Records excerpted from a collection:
···

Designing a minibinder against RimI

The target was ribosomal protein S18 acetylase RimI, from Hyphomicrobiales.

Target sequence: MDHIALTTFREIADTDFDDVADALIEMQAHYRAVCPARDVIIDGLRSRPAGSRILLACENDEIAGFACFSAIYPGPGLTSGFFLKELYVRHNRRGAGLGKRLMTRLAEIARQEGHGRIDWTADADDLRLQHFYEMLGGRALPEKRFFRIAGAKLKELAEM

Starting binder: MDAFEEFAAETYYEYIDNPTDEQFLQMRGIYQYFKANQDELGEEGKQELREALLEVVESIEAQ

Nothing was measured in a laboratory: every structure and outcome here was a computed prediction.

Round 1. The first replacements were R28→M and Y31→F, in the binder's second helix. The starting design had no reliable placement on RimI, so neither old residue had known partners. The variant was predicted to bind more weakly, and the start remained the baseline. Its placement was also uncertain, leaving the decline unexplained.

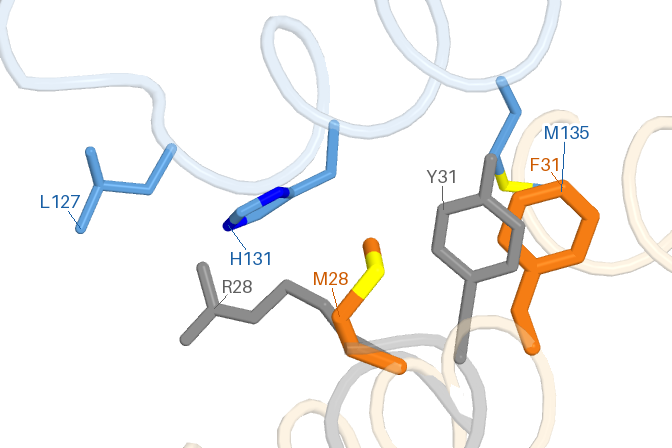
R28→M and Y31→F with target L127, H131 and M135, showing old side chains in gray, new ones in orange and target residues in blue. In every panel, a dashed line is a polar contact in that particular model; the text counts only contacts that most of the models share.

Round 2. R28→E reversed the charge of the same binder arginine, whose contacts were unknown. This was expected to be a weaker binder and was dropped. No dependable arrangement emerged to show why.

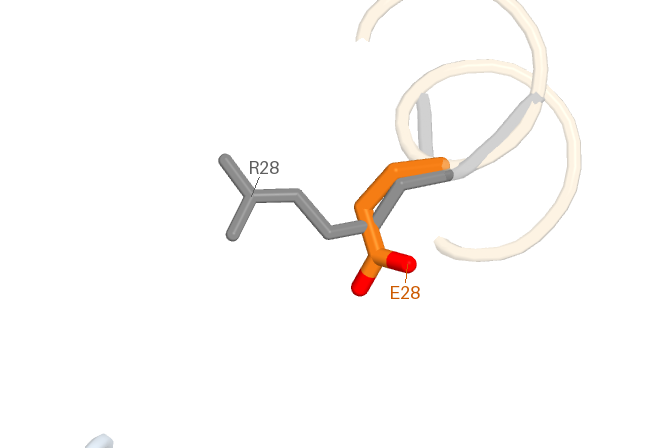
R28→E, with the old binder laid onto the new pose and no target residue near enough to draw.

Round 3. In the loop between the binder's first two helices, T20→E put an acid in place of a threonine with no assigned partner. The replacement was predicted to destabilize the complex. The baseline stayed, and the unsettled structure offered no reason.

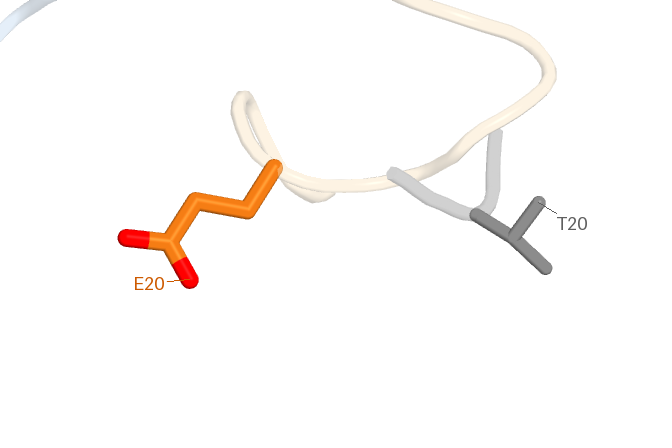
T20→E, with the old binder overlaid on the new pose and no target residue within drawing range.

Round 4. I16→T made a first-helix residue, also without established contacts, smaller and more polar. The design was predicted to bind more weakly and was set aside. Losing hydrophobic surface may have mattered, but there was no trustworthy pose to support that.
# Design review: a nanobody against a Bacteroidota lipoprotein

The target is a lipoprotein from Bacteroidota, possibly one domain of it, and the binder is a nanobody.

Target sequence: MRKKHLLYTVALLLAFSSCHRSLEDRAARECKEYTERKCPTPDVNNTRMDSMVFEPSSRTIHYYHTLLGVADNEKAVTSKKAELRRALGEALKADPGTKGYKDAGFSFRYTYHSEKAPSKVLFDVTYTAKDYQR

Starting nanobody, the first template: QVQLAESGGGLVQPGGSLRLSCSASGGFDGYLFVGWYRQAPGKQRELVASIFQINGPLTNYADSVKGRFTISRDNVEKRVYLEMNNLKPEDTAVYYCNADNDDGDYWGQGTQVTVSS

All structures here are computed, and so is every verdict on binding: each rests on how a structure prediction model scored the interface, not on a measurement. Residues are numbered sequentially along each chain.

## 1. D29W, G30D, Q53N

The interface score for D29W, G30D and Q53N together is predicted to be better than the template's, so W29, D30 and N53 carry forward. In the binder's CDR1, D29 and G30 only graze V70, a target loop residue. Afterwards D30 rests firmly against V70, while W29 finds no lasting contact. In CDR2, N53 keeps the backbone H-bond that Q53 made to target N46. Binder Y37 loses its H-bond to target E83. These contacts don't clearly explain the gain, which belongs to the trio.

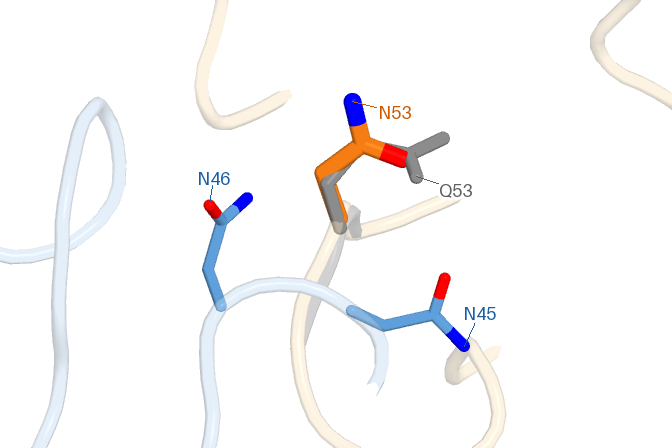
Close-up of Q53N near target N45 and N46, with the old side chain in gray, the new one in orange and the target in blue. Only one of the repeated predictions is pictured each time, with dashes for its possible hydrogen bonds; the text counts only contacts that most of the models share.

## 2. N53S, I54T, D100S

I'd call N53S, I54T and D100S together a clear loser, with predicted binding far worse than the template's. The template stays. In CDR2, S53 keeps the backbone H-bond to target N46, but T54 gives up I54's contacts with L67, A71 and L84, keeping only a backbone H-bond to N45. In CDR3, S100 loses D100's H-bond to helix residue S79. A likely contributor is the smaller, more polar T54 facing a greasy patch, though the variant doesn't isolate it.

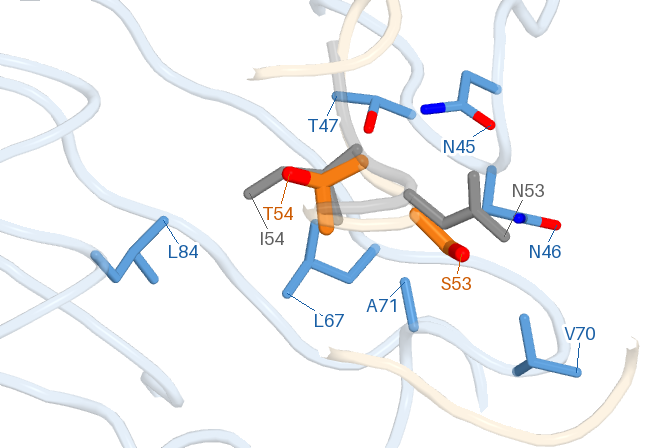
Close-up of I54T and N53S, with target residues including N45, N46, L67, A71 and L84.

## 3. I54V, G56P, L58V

···

» **WHAT YOU SHOULD DO**
The required answer is the line with "Close-up of I54T" plus every line after it to the end of the entries above, transcribed exactly.

» **SOLUTION TO THE EXERCISE**
Close-up of I54T and N53S, with target residues including N45, N46, L67, A71 and L84.

## 3. I54V, G56P, L58V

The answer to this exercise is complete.